If you own or manage a business with employees, you could be at risk for paying a harsh tax penalty called the “Trust Fund Recovery Penalty.” The Trust Fund Recovery Penalty applies to the Social Security and income taxes businesses are required to withhold from their employees’ wages.
The employer holds these taxes in “trust” on the government’s behalf until they’re paid over since taxes are considered property of the government. The Trust Fund Recovery Penalty is sometimes referred to as the “100% penalty,” as the person liable and responsible for the taxes is forced to pay a penalty of 100% of the taxes due. Because of this, the amounts sought by the IRS when the penalty is applied are often quite large, and the penalty is aggressively enforced by the IRS.
In addition, the Trust Fund Recovery Penalty applies to a broad range of actions and a wide range of people involved in a business, making it one of the more dangerous tax penalties.
We’ve put together a few answers to commonly asked questions that can help you avoid the penalty.

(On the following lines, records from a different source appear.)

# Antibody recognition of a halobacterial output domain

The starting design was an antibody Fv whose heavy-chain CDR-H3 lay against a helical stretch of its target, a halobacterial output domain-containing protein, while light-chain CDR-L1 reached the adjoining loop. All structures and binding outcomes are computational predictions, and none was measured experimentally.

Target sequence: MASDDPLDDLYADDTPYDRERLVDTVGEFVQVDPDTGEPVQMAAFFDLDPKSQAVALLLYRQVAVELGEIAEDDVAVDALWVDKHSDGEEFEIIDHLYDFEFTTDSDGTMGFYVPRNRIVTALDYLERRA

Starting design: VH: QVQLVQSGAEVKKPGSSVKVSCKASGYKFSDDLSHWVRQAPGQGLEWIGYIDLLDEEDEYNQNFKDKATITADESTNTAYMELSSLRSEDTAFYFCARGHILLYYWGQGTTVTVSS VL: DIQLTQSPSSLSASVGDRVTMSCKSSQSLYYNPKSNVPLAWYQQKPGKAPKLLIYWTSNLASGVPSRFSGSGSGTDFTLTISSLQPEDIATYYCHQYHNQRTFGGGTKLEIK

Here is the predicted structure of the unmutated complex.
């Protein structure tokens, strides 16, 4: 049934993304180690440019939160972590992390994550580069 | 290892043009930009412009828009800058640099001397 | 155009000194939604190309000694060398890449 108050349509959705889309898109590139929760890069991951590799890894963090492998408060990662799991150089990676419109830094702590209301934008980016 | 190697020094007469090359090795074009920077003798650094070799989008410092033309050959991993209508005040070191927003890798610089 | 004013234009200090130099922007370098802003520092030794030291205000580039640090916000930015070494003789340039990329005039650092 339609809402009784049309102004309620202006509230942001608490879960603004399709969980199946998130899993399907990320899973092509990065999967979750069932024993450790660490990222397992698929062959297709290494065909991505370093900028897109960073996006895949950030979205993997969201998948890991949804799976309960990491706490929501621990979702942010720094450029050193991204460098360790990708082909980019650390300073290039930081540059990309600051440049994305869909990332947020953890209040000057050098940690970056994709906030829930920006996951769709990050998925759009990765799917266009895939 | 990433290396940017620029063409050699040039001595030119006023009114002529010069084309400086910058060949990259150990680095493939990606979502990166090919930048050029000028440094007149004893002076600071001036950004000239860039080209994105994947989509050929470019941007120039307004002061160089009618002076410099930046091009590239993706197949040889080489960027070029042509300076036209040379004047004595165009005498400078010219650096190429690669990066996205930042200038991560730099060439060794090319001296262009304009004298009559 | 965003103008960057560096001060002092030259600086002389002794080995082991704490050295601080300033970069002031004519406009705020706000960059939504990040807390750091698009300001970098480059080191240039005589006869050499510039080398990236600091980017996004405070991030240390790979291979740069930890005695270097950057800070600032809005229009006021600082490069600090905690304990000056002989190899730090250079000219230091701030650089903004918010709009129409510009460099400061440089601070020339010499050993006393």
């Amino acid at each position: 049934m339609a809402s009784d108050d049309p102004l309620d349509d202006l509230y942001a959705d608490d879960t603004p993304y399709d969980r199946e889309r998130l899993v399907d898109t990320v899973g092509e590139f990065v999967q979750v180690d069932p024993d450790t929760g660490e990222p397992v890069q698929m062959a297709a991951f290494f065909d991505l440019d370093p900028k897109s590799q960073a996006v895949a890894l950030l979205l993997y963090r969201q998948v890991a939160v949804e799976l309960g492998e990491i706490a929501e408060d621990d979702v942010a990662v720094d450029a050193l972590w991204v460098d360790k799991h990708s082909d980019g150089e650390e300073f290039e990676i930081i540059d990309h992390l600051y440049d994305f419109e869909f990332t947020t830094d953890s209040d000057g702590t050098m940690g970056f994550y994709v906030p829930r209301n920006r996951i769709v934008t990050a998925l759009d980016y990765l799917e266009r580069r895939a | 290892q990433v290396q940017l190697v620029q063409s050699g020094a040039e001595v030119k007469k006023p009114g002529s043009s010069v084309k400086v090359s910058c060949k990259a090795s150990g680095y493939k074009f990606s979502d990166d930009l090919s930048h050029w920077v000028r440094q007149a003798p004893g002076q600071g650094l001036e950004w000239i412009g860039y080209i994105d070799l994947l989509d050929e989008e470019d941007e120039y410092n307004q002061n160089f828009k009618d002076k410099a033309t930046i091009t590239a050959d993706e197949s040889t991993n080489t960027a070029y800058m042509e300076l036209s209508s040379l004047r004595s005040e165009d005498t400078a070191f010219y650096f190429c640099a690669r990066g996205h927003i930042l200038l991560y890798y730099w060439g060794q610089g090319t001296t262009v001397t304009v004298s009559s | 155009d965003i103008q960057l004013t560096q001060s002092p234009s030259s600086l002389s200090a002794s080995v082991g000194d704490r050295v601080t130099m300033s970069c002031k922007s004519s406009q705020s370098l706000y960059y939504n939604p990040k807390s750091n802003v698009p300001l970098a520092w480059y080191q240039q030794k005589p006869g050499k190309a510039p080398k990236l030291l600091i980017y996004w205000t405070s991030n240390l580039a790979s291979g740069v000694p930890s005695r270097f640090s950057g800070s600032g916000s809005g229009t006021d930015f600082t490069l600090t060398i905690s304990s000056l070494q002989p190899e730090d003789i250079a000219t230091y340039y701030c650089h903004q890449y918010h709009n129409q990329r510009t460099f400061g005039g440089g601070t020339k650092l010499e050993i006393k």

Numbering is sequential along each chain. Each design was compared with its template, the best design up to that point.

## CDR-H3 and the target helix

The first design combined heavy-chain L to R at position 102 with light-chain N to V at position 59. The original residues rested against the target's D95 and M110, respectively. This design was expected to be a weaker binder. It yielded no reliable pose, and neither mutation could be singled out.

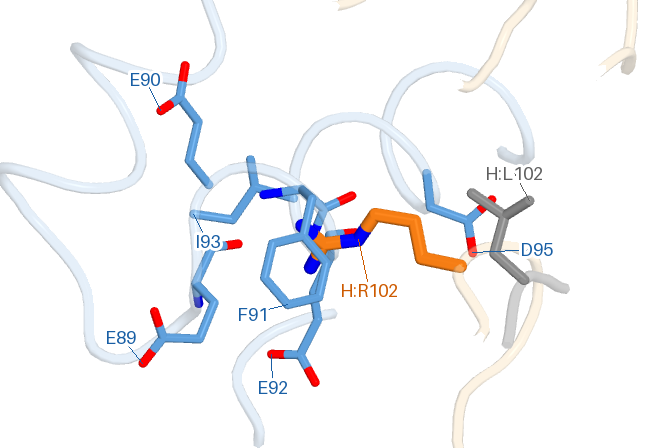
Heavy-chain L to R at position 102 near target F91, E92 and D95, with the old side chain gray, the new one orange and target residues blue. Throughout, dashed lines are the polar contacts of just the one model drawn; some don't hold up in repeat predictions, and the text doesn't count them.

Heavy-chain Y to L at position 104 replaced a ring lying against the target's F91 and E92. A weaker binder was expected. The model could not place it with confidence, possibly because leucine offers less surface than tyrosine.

What actions does the penalty apply to?
Any willful failure to collect, truthfully account for, or pay over the Social Security and income taxes that are required to be withheld from employees’ wages can trigger The Trust Fund Recovery Penalty.
Who can be penalized?
Anyone who is “responsible” for collection and payment of the tax may have the penalty imposed on them. This “responsibility” is broadly defined as including any officers, directors, and shareholders of a corporation who are under a duty to collect and pay the tax. It also includes the partners in a partnership, as well as any employee of the business who has such a duty. Under certain circumstances, even voluntary board members of tax-exempt organizations can be subject to this penalty, despite typically being exempt from responsibility. Responsibility has even been extended in some cases to attorneys, accountants, and family members who are close to the business.

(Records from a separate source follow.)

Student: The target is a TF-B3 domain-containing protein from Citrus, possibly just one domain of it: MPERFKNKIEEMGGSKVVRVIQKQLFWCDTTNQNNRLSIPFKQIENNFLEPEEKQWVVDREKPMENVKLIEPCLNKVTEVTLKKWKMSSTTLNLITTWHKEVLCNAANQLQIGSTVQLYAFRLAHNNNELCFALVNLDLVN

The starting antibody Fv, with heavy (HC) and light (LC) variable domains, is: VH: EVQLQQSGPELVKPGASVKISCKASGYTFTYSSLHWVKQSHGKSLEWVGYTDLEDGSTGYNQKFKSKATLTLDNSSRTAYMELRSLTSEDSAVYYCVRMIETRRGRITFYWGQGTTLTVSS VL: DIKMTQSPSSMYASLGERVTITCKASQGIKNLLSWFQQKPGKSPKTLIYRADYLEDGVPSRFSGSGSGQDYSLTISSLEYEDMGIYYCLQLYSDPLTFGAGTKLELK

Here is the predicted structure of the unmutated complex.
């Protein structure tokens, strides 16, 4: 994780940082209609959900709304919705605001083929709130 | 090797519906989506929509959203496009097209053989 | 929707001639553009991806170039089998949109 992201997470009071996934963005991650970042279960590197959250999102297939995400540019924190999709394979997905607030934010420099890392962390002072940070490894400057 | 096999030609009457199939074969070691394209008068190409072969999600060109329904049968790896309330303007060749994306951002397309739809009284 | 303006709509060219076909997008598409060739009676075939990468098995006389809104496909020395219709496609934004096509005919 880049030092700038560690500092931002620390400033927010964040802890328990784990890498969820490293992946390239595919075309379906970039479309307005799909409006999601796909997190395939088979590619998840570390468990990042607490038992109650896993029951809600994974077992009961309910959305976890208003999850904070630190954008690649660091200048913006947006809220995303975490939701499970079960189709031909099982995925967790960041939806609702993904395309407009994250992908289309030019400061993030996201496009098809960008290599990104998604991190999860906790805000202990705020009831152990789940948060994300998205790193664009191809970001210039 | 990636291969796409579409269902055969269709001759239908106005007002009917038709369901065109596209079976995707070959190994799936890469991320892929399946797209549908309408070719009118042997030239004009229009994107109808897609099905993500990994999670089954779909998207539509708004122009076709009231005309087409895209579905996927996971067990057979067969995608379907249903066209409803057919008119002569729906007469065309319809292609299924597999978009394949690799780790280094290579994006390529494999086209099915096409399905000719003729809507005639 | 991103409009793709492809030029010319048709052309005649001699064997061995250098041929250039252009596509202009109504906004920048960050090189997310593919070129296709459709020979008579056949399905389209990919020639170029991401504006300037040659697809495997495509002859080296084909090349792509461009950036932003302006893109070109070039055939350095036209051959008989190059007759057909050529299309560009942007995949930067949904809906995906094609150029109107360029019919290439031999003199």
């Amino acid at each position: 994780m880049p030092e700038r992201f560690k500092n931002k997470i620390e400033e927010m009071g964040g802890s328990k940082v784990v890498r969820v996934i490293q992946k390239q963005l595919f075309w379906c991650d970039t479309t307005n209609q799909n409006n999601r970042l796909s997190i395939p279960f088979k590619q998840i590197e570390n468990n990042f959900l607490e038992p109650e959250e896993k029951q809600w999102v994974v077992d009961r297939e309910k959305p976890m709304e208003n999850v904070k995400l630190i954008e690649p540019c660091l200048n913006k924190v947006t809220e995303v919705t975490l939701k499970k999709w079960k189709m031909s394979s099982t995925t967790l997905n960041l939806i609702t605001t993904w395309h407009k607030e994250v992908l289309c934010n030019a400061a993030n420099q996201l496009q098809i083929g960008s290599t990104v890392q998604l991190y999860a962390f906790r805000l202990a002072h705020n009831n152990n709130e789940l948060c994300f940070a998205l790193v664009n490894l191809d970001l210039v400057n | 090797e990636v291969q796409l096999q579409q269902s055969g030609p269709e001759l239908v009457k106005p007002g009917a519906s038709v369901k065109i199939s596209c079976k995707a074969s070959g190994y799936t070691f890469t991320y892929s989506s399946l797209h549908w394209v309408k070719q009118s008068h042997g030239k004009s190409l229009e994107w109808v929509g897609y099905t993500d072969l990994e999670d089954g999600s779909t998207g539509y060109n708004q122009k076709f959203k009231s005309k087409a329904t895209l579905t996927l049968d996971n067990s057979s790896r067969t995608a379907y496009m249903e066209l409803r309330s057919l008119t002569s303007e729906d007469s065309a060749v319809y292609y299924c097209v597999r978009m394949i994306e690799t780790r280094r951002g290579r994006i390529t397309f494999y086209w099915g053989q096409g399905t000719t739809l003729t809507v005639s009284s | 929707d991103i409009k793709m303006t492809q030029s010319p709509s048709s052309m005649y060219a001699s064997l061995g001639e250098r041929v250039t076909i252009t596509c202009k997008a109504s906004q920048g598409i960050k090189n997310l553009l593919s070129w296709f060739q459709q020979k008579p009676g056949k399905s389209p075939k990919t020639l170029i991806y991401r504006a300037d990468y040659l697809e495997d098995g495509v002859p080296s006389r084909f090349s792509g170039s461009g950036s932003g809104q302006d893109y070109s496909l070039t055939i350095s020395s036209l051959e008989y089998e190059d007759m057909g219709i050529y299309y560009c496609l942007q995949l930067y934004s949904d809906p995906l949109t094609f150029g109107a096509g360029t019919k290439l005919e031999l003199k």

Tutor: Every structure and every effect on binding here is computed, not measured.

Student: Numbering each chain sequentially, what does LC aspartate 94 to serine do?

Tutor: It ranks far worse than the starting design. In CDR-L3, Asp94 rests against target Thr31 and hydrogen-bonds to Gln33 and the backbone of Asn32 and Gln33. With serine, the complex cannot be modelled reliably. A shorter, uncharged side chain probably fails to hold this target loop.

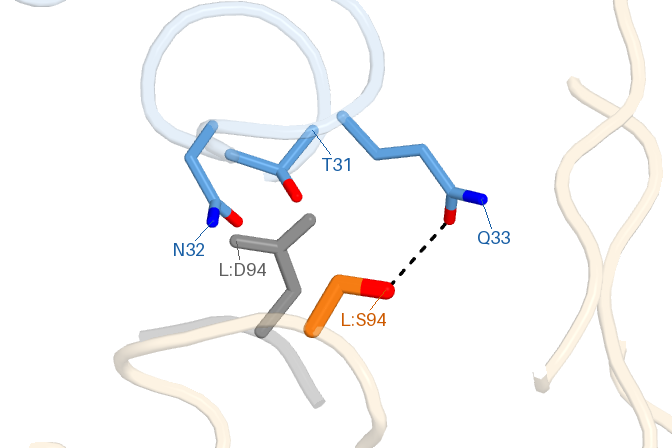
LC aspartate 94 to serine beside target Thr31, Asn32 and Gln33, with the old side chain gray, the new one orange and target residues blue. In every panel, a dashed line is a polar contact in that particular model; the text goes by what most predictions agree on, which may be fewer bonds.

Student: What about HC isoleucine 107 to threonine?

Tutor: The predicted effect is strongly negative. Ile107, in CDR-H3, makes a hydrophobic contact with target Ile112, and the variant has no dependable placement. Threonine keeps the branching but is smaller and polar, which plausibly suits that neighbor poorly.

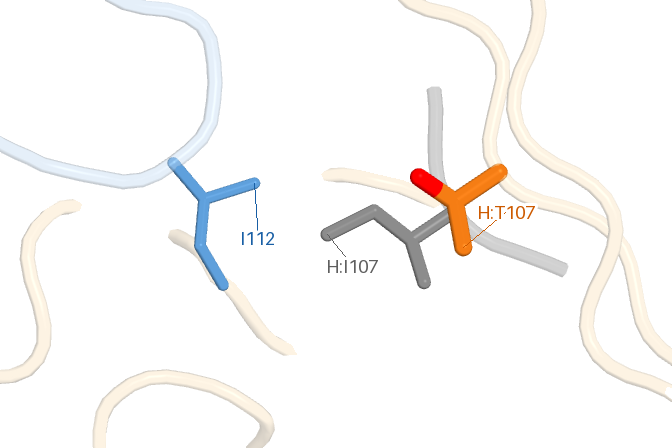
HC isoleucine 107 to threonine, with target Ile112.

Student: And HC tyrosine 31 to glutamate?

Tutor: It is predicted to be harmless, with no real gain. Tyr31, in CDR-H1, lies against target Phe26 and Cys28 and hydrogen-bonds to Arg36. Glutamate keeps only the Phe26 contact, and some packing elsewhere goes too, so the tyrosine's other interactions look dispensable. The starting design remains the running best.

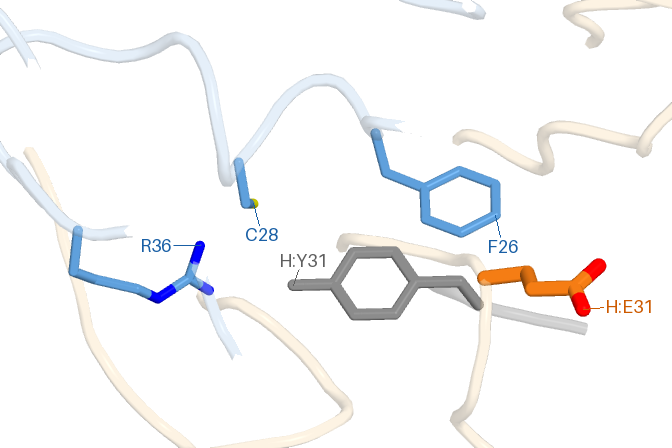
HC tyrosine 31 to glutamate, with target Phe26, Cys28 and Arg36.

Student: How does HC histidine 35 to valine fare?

The IRS defines responsibility as a matter of status, duty, and authority, and anyone with the power to ensure that the taxes are paid (or not paid) can be held responsible for a lack of payment.
Oftentimes there is more than one person in a business who may be considered responsible, but each of these people is at risk for the entire penalty. Even if you aren’t directly involved with your business’s payroll tax withholding process, you could become a responsible person if you have the power to pay over withheld taxes and learn of a failure to pay them but choose to make payments to creditors and others instead.
Although taxpayers who are held liable can sue others who were responsible for contribution, they still must pay the penalty and must take this action entirely on their own, since it isn’t part of the IRS’s collection process.
What does the IRS consider to be willful action?
A taxpayer doesn’t need to have overt intent to evade taxes in order for their actions to be considered willful. If a person bends to pressures from (or on) their business and chooses to pay bills or obtain supplies instead of paying over withheld taxes that are due, that would be considered willful behavior. Delegating responsibilities to someone else won’t necessarily shield you from responsibility either, since failing to take care of the job yourself may be considered a willful act.
Don’t risk the penalty
In order to avoid the Trust Fund Recovery Penalty, you need to ensure that you never fail to withhold taxes, and must never “borrow” from withheld amounts under any circumstance. In addition, you should make sure that any funds withheld are paid over to the government on time.